The talk at Thursday’s meeting cast doubt on whether the city and railroad will be able to reach a tentative agreement at all.

“I’m kinda at a loss at this point,” outgoing Assembly member Spencer Morgan said. “What I see White Pass doing and what I see on paper coming back is really taking out a lot of the protections the municipality has asked for.”

In late September, the Assembly made changes to a working memorandum of understanding. The memorandum would make way for a new 15-year tidelands lease with White Pass. But then White Pass sent back its edits to the document, and the changes the railroad proposed were disheartening for the assembly.

White Pass crossed out a line about working with the city as joint cruise terminal operators.

The company added in a paragraph about easements that the Assembly wanted to outline in a separate contract. It also reinstated wording saying the city cannot unreasonably withhold a sale or transfer of the lease.

Those are just a few of the changes that bothered Assembly members.

“What White Pass responded with this time, it’s definitely regressing,” Assembly member Orion Hanson said. “I think we probably should just get what we’re very comfortable with …and the way that we want to see it done, and if White Pass doesn’t like that, then I guess there’s not an MOU.”

The major motivation behind all of this is a new floating dock.

Cruise industry leaders told Skagway it would fall behind if it doesn’t install a new dock for bigger ships by 2019.

But Skagway can’t just go ahead and build it.

White Pass controls the tidelands in question for another five years. The railroad said if it gets a new lease, then it will cooperate on the floating dock.

The city has been working on a request for proposals to start design work on the floating component.

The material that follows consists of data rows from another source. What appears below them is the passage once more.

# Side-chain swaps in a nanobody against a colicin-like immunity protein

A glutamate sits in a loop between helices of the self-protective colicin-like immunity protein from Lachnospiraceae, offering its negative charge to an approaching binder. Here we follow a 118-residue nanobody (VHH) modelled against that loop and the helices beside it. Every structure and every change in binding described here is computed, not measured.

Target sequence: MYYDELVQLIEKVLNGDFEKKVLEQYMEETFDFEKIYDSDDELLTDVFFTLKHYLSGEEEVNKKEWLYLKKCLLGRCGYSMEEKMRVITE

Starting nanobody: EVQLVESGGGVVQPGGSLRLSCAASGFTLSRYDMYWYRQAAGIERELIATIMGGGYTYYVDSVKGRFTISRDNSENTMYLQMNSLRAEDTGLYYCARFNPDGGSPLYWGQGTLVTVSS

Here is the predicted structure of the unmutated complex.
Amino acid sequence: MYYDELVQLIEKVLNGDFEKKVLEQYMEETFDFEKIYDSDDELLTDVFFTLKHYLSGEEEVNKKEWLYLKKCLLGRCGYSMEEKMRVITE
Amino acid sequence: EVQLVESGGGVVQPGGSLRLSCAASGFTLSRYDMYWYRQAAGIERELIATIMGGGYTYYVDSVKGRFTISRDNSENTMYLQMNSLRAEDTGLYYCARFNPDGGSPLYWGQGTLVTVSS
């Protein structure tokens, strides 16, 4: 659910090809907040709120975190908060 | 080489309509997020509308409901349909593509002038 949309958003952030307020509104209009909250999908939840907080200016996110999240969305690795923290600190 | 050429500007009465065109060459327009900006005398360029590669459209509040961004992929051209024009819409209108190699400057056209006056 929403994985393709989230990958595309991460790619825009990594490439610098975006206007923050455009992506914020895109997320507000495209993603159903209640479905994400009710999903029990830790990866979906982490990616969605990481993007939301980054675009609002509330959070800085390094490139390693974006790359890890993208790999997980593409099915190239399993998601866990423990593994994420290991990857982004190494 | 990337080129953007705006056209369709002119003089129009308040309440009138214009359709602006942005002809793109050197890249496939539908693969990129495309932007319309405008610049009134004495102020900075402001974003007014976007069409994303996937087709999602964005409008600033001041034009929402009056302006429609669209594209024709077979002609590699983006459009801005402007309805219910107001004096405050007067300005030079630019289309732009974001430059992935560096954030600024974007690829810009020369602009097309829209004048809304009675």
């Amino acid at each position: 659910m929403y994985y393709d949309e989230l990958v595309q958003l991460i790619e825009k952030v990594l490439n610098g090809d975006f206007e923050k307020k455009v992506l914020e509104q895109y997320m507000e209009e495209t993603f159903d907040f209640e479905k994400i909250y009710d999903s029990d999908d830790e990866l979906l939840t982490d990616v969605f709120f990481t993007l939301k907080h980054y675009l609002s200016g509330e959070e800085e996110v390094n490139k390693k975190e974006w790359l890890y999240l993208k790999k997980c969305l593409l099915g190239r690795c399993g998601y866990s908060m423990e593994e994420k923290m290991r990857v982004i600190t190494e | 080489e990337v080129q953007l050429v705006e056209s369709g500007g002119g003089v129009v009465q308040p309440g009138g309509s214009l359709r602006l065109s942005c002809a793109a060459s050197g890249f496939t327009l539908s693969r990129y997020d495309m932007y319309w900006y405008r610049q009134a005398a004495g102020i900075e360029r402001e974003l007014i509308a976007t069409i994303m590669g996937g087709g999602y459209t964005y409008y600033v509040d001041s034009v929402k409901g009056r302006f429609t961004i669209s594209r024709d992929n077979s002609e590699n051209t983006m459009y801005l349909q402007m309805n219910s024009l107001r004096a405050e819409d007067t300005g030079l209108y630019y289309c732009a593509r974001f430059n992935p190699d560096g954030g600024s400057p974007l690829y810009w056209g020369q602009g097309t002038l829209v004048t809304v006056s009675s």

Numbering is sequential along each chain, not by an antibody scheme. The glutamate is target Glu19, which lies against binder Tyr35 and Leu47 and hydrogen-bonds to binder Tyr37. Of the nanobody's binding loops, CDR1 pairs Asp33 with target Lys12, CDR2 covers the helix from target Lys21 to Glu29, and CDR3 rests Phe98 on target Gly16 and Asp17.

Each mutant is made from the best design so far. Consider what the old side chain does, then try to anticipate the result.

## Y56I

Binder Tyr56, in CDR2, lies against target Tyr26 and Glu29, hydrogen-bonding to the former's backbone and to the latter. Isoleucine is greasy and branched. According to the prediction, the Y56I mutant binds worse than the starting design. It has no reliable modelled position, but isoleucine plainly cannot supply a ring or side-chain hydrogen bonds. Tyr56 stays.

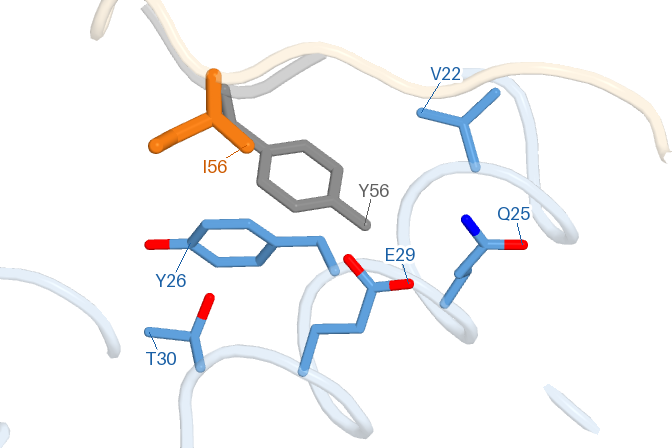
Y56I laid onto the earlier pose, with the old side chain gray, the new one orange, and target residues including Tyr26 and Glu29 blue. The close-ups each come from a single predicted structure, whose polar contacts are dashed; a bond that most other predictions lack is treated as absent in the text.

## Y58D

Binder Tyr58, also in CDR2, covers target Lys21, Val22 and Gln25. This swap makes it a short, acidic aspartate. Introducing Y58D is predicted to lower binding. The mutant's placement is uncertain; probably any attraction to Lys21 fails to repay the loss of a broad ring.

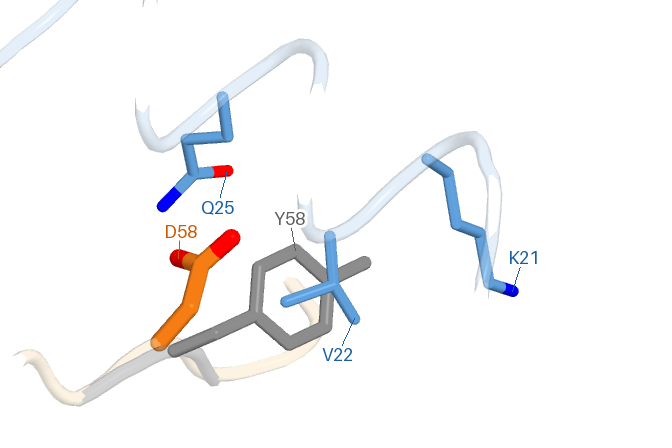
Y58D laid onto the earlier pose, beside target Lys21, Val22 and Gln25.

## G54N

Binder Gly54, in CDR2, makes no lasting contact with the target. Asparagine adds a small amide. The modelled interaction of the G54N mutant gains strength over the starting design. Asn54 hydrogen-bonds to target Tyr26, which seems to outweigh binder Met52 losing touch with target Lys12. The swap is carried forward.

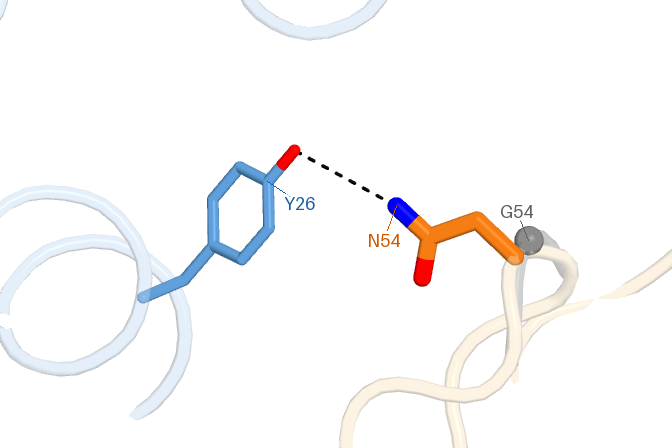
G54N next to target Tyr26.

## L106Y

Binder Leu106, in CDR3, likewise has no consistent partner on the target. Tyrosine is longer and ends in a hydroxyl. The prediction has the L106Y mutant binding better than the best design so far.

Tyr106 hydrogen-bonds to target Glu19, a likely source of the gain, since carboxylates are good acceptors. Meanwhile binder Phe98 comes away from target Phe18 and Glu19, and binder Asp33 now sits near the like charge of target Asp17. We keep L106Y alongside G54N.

But manager Scott Hahn said the city shouldn’t advertise the proposals request until they know whether they even have access to the area.

“You don’t want to spend any more of your money on engineering that doesn’t yield results,” Hahn said. “I’m really concerned about going out to bid before having a fairly good idea of we can get in there.”

Hahn referred to the recent election results, and said they could move Skagway further away from a White Pass agreement.

Monica Carlson and David Brena, two lease opponents, were elected mayor and assembly member. Dan Henry won the Assembly second seat. He supported a previous lease proposal.

The Assembly decided to prepare the request for proposals so it’s ready to go to bid if the access situation becomes more clear.

Here’s another layer of the port conundrum: White Pass could be sold.

A June news release said the railroad’s parent company, ClubLink, is conducting a review of White Pass which may include selling the business.

White Pass operates primarily as an excursion for cruise visitors. And there’s been speculation about whether a cruise line might buy the railroad.

White Pass and ClubLink officials did not return requests for comment on this question.

Hahn addressed the concern at Thursday’s meeting.

“I do see situations, however extreme, if a cruise ship company bought the railroad company, and decided to play around with the schedules, to say, “Well, it’s just not profitable to have them operating on Thursdays and Mondays so we’re gonna shut those days down,”” Hahn said.

In light of the concern about a potential cruise line monopoly on the docks, the assembly is amending municipal code to try to ensure a fair marketplace.

The Assembly referred the code changes to the port commission.

As for the tidelands memorandum on which so many questions hinge, the Assembly did not decide on a next step.